- Opening Delimiter -

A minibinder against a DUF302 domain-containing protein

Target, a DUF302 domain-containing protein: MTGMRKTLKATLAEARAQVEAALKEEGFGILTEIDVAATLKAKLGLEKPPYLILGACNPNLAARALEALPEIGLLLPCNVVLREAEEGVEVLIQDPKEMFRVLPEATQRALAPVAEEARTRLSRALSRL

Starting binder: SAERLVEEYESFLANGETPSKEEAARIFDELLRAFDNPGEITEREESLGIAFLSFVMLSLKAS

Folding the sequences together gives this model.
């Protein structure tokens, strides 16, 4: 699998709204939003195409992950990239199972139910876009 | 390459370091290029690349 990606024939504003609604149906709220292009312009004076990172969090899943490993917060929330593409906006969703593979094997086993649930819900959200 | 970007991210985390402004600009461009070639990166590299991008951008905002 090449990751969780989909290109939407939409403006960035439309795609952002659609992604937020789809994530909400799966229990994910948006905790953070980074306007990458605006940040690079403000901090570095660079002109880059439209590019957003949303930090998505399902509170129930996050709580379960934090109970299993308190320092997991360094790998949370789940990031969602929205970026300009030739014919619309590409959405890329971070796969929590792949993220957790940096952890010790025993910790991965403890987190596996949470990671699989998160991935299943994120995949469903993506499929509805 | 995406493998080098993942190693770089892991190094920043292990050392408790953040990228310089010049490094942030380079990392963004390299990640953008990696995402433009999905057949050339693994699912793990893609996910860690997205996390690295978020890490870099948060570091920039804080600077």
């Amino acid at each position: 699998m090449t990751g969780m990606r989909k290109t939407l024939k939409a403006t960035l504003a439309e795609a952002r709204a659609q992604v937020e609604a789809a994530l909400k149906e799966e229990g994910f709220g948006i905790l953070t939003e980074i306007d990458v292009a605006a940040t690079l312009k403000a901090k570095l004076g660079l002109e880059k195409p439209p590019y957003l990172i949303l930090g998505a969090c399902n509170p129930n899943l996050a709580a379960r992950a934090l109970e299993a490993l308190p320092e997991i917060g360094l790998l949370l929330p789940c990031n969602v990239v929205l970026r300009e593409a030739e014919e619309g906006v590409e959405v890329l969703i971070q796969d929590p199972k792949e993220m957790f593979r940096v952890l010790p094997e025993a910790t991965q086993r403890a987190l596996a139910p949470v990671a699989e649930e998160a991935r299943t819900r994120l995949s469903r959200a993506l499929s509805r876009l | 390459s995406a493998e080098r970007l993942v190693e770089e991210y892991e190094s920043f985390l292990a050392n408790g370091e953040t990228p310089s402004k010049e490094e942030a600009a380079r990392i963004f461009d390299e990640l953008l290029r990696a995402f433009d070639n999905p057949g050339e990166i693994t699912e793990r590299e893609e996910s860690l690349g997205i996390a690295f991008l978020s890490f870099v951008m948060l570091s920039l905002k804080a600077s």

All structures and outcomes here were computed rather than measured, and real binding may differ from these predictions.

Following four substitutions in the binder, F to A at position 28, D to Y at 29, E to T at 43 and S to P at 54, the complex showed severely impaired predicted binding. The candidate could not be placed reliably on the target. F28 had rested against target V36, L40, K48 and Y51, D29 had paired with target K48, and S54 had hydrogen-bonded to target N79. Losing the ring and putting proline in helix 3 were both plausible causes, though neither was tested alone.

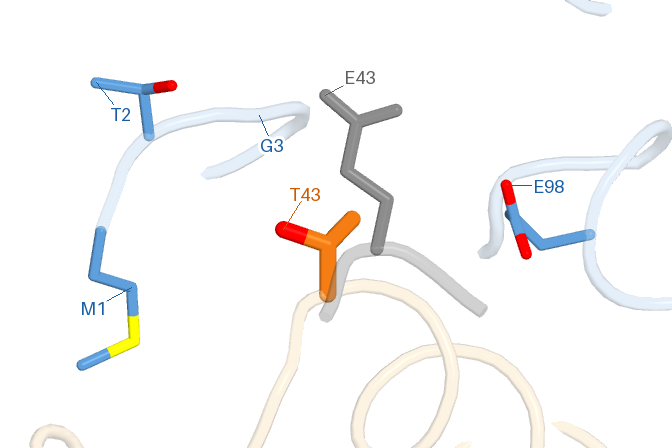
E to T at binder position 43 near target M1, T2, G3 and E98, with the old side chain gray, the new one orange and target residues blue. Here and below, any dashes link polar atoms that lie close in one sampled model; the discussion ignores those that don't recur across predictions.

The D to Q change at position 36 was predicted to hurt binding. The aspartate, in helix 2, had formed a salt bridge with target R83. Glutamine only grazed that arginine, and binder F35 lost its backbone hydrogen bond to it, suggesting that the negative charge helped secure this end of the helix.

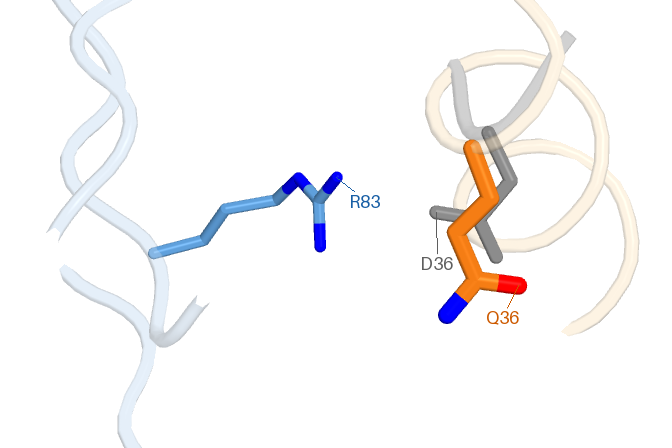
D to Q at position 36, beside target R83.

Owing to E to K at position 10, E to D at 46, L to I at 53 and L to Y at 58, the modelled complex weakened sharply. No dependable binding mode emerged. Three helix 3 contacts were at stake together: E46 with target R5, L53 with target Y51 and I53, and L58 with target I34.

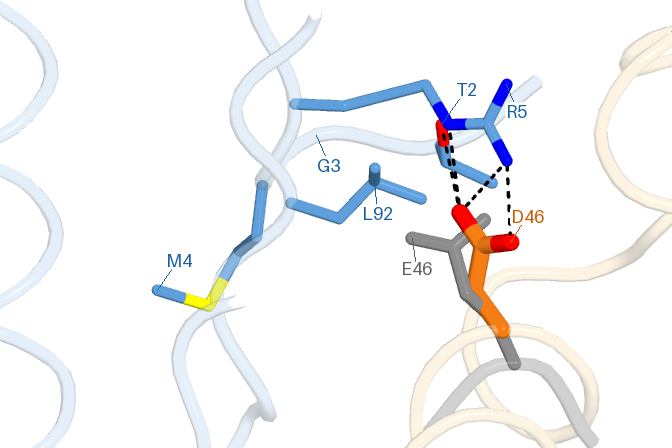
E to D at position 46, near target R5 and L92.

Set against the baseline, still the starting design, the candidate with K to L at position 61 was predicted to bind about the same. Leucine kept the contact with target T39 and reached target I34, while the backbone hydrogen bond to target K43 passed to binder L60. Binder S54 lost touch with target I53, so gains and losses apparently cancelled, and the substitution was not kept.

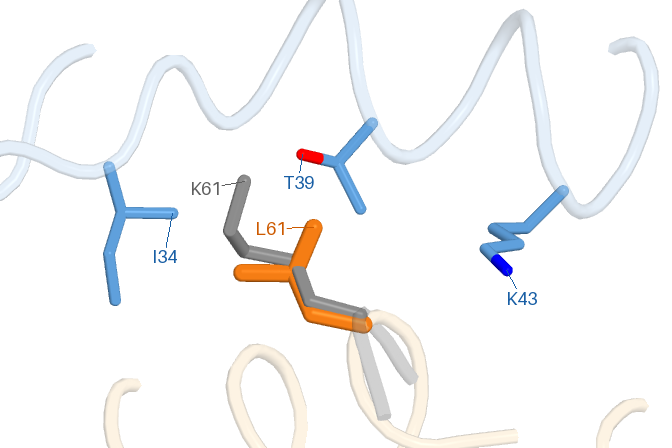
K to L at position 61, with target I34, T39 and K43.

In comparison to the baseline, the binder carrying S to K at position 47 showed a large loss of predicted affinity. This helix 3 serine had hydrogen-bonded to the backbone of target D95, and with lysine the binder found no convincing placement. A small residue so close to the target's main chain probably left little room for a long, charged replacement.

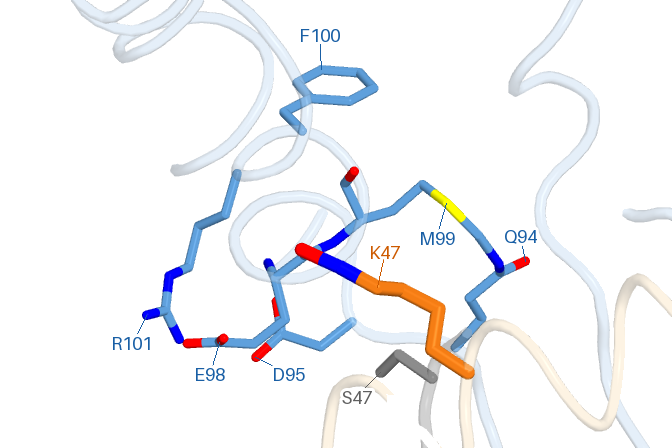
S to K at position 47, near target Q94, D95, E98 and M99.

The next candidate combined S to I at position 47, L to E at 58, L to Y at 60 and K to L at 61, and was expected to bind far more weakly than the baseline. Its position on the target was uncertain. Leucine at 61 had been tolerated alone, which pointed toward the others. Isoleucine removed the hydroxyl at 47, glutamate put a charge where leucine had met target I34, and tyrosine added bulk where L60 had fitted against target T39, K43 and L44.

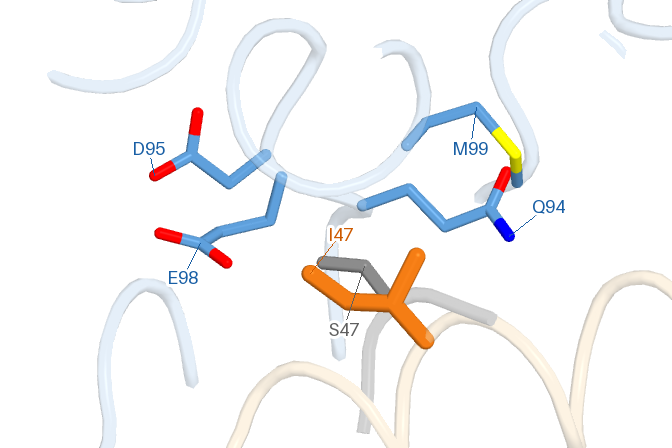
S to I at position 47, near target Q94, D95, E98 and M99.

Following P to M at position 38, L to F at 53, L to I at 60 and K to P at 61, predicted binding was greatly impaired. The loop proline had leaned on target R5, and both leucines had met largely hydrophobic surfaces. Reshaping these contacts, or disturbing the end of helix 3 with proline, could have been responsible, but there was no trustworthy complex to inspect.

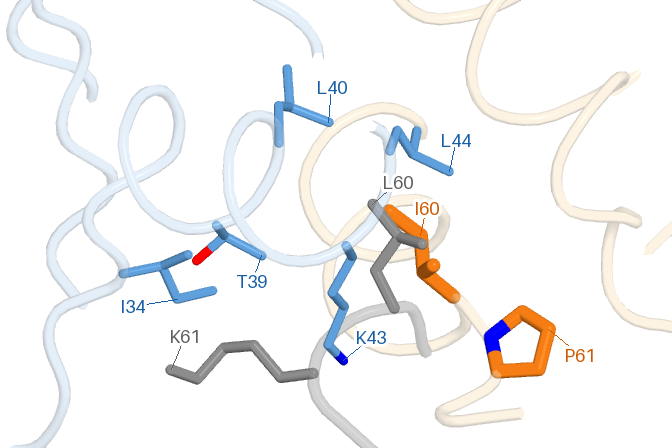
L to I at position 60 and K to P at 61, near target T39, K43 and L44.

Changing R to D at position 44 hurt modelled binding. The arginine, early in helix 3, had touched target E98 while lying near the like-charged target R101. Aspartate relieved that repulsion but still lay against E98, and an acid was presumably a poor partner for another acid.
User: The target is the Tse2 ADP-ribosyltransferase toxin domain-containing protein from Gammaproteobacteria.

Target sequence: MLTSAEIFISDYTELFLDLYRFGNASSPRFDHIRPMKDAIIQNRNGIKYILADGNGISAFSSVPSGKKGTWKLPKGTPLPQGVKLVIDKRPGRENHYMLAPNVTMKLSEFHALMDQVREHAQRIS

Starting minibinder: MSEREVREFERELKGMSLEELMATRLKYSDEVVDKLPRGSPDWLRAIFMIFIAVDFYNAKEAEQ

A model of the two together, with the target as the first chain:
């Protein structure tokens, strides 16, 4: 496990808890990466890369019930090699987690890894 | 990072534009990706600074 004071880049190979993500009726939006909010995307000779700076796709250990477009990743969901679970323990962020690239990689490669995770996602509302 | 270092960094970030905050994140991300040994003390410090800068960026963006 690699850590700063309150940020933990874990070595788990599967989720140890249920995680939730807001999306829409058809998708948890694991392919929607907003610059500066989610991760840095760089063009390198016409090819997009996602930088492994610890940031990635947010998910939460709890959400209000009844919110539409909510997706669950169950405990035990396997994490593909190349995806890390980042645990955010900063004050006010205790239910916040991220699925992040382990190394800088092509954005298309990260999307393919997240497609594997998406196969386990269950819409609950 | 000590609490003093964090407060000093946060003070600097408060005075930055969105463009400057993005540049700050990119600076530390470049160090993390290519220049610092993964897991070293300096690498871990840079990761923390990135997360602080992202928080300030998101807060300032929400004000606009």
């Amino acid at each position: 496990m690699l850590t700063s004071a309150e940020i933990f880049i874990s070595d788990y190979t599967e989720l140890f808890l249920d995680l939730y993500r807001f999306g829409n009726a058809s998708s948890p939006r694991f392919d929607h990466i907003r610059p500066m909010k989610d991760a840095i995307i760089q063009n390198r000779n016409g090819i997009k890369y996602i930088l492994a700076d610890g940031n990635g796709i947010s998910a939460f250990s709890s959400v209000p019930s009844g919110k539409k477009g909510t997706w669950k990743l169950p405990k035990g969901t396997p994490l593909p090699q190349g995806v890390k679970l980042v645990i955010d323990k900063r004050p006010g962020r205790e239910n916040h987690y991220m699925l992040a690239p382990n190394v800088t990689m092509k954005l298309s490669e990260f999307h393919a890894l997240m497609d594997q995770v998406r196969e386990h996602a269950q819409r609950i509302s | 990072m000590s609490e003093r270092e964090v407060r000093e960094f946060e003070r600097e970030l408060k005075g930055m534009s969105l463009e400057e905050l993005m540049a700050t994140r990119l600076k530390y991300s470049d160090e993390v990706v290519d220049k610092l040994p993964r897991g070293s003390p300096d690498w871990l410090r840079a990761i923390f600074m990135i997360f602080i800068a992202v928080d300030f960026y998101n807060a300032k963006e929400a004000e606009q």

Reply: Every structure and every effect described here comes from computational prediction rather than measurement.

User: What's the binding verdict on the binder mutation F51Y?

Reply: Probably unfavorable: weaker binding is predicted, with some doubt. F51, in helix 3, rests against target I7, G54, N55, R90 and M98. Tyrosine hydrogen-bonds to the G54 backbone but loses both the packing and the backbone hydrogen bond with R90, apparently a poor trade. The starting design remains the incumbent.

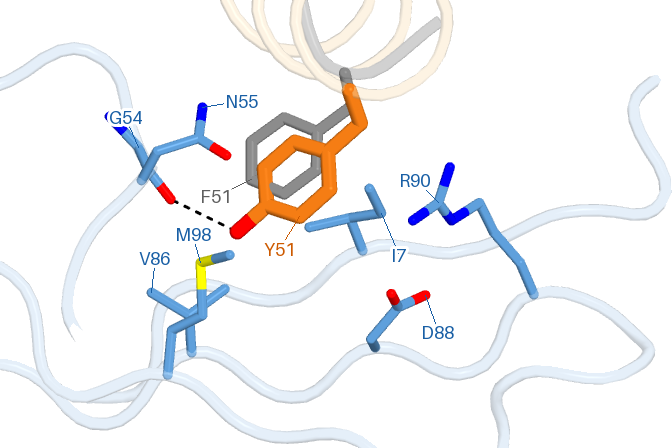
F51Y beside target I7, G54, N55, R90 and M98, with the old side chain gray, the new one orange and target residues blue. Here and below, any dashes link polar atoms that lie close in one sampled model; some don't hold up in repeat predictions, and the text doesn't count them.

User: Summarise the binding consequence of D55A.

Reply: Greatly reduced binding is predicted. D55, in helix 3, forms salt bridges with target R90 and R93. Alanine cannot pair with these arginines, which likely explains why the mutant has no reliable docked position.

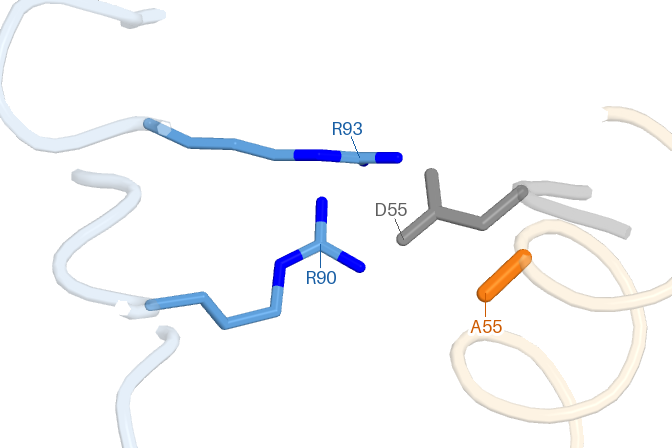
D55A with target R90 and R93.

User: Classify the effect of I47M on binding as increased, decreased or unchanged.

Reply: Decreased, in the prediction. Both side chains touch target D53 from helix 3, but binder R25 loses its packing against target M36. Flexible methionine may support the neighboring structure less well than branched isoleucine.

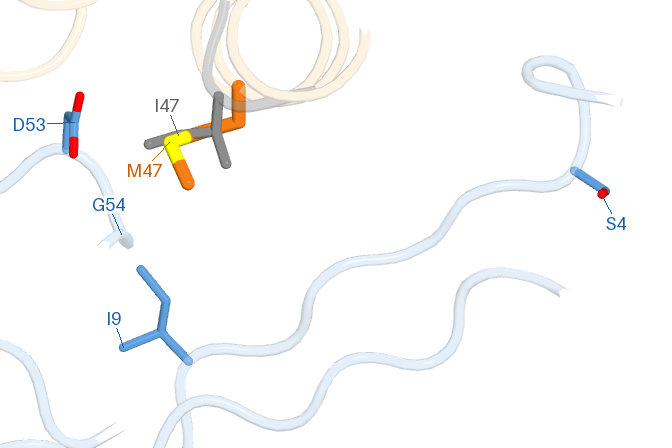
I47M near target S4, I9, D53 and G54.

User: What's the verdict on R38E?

- Closing Delimiter -

### WORK ORDER
From the records above, quote only the lines running from the line with "L to I at position" to the line with "A model of the", both lines included.

### ANSWER BOX
L to I at position 60 and K to P at 61, near target T39, K43 and L44.

Changing R to D at position 44 hurt modelled binding. The arginine, early in helix 3, had touched target E98 while lying near the like-charged target R101. Aspartate relieved that repulsion but still lay against E98, and an acid was presumably a poor partner for another acid.
User: The target is the Tse2 ADP-ribosyltransferase toxin domain-containing protein from Gammaproteobacteria.

Target sequence: MLTSAEIFISDYTELFLDLYRFGNASSPRFDHIRPMKDAIIQNRNGIKYILADGNGISAFSSVPSGKKGTWKLPKGTPLPQGVKLVIDKRPGRENHYMLAPNVTMKLSEFHALMDQVREHAQRIS

Starting minibinder: MSEREVREFERELKGMSLEELMATRLKYSDEVVDKLPRGSPDWLRAIFMIFIAVDFYNAKEAEQ

A model of the two together, with the target as the first chain:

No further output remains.